━━━━━ TASK MATERIAL
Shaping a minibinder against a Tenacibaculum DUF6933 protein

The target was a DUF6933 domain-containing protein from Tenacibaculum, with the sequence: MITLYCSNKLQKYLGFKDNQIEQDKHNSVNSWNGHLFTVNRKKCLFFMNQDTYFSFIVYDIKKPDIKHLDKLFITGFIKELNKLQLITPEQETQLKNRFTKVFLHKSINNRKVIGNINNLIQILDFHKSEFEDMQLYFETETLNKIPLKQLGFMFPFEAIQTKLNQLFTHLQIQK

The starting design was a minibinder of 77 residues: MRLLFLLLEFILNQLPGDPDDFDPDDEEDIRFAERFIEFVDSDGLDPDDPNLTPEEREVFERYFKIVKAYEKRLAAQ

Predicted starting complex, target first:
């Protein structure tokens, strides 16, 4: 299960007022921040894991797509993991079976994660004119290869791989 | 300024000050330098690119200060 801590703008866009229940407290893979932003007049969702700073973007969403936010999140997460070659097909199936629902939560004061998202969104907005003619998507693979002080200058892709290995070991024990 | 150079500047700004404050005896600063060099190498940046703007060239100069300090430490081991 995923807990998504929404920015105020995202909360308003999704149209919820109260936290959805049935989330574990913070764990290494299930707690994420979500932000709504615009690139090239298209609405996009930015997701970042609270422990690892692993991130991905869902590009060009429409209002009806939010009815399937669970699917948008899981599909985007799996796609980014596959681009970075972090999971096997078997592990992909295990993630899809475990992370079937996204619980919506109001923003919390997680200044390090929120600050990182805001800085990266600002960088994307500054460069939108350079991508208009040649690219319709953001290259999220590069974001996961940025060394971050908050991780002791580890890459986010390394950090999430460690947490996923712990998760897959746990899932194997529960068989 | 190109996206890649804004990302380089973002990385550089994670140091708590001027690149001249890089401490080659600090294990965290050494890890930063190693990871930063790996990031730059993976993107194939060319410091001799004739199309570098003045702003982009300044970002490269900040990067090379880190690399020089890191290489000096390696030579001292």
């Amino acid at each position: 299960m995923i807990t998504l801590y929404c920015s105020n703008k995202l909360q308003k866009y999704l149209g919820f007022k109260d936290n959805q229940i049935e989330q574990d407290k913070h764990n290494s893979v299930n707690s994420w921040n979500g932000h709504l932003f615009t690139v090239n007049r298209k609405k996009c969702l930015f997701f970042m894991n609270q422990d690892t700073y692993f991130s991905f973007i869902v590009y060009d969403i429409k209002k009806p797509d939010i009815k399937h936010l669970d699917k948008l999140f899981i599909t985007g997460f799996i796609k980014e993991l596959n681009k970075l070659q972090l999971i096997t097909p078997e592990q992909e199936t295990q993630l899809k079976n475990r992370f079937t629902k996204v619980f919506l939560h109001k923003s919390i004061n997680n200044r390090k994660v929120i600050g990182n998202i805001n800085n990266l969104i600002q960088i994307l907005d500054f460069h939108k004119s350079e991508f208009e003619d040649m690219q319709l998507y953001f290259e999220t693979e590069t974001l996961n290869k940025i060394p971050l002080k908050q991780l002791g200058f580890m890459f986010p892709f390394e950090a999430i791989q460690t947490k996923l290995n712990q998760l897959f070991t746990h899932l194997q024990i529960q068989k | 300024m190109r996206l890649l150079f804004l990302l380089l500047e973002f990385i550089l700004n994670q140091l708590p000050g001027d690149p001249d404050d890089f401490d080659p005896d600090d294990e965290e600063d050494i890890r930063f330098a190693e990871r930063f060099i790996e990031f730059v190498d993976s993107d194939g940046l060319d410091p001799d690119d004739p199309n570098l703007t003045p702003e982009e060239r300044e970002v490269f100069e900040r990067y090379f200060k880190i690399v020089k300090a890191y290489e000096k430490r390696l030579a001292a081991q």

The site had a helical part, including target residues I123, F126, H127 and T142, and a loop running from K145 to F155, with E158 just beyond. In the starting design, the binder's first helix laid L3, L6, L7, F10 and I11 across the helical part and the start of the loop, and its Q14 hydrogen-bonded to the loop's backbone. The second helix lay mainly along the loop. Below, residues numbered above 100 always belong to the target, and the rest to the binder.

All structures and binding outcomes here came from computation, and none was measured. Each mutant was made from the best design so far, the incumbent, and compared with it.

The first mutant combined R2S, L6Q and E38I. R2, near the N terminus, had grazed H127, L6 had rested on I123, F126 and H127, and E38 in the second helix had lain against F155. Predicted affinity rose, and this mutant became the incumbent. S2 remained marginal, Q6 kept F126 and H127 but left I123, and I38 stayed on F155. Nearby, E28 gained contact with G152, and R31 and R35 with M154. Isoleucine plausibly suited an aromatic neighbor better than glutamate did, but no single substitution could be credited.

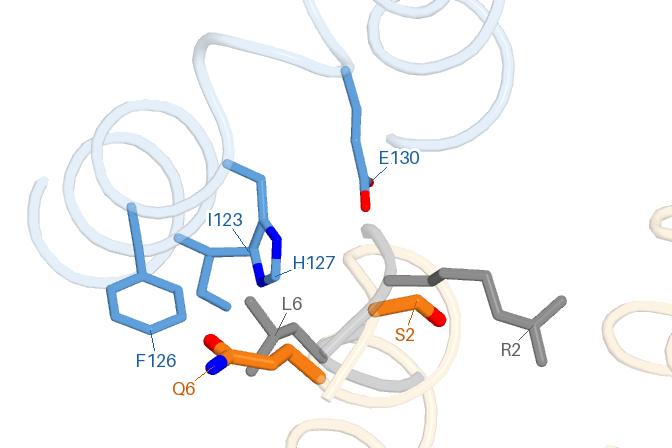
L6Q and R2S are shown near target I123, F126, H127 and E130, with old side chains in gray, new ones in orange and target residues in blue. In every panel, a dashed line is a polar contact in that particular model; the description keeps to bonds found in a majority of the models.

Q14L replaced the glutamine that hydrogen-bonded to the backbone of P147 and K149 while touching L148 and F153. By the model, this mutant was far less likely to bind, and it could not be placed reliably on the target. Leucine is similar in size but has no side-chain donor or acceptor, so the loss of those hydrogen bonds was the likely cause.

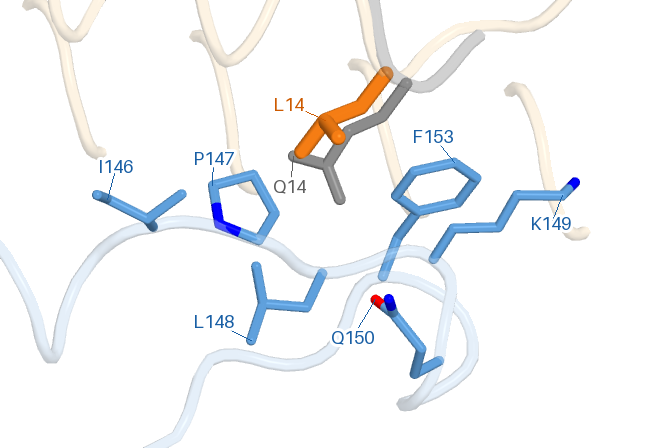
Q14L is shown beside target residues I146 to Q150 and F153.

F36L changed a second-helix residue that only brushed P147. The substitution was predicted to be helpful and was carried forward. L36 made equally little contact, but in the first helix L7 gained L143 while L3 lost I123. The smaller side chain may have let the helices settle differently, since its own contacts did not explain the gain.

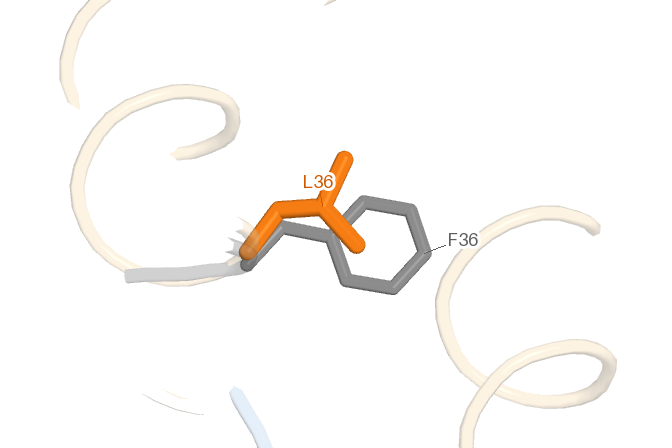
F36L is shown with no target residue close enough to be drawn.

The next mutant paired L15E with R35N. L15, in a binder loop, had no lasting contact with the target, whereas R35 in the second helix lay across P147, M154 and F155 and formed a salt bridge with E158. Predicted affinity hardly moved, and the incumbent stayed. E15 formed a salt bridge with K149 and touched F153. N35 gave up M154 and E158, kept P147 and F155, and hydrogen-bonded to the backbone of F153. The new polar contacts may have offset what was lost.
━━━━━━━━━━
TASK DESCRIPTION. Write out exactly the lines above between the line with "Predicted starting complex, target" and the line with "structure tokens, strides", inclusive, and nothing beyond them.

RESPONSE AREA.
Predicted starting complex, target first:
């Protein structure tokens, strides 16, 4: 299960007022921040894991797509993991079976994660004119290869791989 | 300024000050330098690119200060 801590703008866009229940407290893979932003007049969702700073973007969403936010999140997460070659097909199936629902939560004061998202969104907005003619998507693979002080200058892709290995070991024990 | 150079500047700004404050005896600063060099190498940046703007060239100069300090430490081991 995923807990998504929404920015105020995202909360308003999704149209919820109260936290959805049935989330574990913070764990290494299930707690994420979500932000709504615009690139090239298209609405996009930015997701970042609270422990690892692993991130991905869902590009060009429409209002009806939010009815399937669970699917948008899981599909985007799996796609980014596959681009970075972090999971096997078997592990992909295990993630899809475990992370079937996204619980919506109001923003919390997680200044390090929120600050990182805001800085990266600002960088994307500054460069939108350079991508208009040649690219319709953001290259999220590069974001996961940025060394971050908050991780002791580890890459986010390394950090999430460690947490996923712990998760897959746990899932194997529960068989 | 190109996206890649804004990302380089973002990385550089994670140091708590001027690149001249890089401490080659600090294990965290050494890890930063190693990871930063790996990031730059993976993107194939060319410091001799004739199309570098003045702003982009300044970002490269900040990067090379880190690399020089890191290489000096390696030579001292």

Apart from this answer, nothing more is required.